# Directions
Look below for the line that has "A97F beside target Arg26 and Phe27.". Set down the lines from there through the line that has "In CDR2, Ser50", exactly as written.
===== Supplied data =====
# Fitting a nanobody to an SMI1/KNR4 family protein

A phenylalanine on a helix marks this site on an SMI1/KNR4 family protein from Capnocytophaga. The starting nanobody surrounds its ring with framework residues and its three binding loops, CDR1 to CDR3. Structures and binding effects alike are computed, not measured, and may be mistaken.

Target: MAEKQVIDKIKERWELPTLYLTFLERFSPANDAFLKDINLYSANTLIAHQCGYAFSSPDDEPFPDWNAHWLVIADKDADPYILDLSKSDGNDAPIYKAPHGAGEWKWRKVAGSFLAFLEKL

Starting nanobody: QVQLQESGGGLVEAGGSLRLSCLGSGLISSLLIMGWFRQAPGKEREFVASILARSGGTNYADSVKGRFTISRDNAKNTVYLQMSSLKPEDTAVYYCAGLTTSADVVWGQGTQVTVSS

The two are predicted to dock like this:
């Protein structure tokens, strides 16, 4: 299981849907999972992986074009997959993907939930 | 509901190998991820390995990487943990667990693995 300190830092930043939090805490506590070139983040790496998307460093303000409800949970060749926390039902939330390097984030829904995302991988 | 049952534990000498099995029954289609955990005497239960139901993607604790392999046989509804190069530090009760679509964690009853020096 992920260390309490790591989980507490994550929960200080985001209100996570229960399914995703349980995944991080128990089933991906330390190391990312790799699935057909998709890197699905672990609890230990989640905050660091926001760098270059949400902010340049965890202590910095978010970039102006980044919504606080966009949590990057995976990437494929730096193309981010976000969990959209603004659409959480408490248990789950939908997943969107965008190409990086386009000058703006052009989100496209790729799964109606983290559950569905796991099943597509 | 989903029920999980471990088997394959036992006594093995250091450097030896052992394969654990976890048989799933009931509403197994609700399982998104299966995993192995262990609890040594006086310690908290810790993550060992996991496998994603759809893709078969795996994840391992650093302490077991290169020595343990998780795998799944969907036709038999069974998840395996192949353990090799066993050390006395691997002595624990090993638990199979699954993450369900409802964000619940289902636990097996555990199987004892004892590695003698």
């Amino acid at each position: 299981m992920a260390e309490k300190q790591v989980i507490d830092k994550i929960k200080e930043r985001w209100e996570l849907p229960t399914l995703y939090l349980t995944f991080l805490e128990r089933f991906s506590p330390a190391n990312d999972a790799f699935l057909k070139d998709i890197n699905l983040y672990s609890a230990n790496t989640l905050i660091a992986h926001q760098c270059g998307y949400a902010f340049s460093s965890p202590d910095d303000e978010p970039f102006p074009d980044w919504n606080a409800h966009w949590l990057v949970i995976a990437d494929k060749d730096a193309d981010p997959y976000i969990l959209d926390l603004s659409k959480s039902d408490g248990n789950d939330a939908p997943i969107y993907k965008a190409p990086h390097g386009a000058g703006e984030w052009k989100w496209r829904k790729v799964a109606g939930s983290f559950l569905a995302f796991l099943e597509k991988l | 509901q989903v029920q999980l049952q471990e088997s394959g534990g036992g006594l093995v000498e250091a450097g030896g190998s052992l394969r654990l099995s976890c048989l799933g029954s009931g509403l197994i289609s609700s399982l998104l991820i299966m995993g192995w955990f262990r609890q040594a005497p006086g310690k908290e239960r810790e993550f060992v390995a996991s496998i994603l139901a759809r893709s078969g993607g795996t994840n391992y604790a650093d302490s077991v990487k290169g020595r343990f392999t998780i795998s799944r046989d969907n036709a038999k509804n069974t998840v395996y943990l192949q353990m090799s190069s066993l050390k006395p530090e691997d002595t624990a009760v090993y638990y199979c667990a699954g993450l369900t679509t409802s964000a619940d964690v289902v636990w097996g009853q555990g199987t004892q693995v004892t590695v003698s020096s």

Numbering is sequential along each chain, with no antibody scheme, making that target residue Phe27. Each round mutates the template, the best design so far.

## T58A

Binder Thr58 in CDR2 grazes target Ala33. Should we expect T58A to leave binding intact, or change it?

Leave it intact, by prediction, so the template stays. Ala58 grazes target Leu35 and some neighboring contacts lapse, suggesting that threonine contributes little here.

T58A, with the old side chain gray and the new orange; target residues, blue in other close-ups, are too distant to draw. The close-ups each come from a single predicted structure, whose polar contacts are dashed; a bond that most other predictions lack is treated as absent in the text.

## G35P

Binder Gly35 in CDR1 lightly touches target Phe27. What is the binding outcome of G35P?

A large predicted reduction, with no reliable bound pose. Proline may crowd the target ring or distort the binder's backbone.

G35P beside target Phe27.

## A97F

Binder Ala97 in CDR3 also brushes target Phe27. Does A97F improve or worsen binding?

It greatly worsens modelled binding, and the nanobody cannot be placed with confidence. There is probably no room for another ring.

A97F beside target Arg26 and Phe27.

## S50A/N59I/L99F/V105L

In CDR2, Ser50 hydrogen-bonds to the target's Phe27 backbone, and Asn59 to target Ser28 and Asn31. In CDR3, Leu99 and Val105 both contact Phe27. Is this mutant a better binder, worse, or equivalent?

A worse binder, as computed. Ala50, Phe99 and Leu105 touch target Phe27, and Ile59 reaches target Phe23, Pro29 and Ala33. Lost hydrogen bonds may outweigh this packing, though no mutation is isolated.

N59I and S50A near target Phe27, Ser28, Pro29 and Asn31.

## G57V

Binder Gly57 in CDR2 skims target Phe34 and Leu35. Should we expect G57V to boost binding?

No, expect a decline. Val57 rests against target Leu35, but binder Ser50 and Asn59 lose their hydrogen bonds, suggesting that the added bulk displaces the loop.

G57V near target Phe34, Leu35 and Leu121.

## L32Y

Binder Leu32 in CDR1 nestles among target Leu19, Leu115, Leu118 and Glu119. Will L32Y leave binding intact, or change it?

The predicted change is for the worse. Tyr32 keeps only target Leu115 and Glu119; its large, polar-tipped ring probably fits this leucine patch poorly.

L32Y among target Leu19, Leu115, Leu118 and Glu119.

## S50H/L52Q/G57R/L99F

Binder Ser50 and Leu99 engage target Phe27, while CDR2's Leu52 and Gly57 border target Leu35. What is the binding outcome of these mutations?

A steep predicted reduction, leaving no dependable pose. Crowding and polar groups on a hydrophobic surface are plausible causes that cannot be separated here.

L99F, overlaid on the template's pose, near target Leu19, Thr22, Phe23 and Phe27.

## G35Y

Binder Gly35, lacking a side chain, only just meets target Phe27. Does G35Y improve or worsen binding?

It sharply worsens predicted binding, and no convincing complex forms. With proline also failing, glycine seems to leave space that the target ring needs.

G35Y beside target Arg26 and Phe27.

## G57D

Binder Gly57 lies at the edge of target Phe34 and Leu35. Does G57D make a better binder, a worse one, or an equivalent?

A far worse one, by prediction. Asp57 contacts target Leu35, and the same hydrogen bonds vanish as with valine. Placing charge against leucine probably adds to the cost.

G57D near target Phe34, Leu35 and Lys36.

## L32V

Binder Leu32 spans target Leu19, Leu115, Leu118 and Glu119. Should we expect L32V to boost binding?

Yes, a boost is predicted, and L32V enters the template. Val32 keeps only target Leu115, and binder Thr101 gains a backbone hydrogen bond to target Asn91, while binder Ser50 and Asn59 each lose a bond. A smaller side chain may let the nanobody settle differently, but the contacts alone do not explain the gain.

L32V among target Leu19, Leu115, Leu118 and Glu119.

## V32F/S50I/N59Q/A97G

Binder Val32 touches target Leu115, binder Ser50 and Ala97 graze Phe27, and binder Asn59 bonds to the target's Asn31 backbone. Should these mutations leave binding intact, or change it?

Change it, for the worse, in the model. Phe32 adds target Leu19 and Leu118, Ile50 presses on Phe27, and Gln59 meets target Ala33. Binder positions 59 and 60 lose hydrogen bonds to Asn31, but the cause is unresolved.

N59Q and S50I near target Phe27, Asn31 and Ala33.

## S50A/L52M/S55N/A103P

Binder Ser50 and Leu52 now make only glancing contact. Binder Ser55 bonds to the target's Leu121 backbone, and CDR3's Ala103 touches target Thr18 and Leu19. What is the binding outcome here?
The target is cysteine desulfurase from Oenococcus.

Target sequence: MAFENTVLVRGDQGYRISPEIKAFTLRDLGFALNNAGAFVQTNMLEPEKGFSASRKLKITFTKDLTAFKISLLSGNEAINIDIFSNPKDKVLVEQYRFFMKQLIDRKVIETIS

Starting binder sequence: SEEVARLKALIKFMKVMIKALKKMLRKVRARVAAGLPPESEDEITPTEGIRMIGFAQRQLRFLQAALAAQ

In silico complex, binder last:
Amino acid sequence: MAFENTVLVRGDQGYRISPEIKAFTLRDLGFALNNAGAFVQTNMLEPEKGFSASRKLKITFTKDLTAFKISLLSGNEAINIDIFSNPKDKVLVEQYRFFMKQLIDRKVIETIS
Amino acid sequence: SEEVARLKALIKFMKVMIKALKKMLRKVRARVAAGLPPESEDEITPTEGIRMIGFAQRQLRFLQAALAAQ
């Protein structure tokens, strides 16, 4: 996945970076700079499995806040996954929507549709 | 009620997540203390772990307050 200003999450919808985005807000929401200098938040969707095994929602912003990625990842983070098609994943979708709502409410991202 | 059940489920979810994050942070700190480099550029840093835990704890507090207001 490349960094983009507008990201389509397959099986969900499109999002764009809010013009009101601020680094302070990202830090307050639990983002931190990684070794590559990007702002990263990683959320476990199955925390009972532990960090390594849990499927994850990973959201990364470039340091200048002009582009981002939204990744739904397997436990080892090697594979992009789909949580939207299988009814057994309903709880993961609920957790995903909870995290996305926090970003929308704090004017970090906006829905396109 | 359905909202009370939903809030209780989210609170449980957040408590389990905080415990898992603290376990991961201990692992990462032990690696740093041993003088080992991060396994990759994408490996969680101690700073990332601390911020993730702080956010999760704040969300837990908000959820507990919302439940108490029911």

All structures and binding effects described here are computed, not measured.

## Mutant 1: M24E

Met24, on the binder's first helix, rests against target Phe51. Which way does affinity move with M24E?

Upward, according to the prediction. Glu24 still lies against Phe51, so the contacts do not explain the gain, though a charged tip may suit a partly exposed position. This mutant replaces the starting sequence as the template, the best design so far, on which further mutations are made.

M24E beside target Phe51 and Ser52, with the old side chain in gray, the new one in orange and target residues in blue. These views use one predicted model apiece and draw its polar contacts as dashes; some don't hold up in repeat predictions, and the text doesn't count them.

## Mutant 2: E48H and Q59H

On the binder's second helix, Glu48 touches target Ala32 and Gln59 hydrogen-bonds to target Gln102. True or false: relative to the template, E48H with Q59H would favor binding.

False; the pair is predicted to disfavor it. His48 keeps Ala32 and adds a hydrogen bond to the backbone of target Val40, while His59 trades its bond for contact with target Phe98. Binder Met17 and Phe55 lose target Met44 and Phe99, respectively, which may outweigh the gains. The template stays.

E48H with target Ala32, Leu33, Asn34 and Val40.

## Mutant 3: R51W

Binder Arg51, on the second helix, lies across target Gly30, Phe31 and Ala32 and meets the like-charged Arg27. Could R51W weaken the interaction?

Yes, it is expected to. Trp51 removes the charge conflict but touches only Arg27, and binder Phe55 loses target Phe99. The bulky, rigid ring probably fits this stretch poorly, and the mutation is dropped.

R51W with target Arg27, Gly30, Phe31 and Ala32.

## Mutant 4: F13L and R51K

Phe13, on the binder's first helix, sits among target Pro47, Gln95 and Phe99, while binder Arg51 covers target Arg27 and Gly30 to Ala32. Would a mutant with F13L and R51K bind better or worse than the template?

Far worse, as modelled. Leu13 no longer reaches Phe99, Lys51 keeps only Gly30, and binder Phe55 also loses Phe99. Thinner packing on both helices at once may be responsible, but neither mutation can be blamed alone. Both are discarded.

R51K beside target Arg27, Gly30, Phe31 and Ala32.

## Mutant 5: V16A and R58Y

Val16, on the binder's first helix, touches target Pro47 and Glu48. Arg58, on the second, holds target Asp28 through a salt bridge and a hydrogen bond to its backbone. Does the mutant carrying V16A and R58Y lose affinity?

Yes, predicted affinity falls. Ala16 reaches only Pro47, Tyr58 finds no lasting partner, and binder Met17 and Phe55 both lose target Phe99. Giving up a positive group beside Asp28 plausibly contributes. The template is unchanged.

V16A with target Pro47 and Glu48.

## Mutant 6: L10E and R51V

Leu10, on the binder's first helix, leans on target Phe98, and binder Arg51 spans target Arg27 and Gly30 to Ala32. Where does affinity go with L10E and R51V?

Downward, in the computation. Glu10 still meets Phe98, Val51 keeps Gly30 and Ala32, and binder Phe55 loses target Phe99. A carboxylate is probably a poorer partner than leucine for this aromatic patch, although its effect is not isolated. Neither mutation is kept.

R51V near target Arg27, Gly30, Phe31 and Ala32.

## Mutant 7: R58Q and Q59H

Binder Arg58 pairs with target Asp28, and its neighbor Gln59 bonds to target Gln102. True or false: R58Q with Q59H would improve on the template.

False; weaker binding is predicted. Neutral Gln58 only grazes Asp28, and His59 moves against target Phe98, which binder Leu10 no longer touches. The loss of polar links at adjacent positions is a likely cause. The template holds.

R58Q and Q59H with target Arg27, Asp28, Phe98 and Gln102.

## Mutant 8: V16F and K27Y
=====
# Answer area
A97F beside target Arg26 and Phe27.

## S50A/N59I/L99F/V105L

In CDR2, Ser50 hydrogen-bonds to the target's Phe27 backbone, and Asn59 to target Ser28 and Asn31. In CDR3, Leu99 and Val105 both contact Phe27. Is this mutant a better binder, worse, or equivalent?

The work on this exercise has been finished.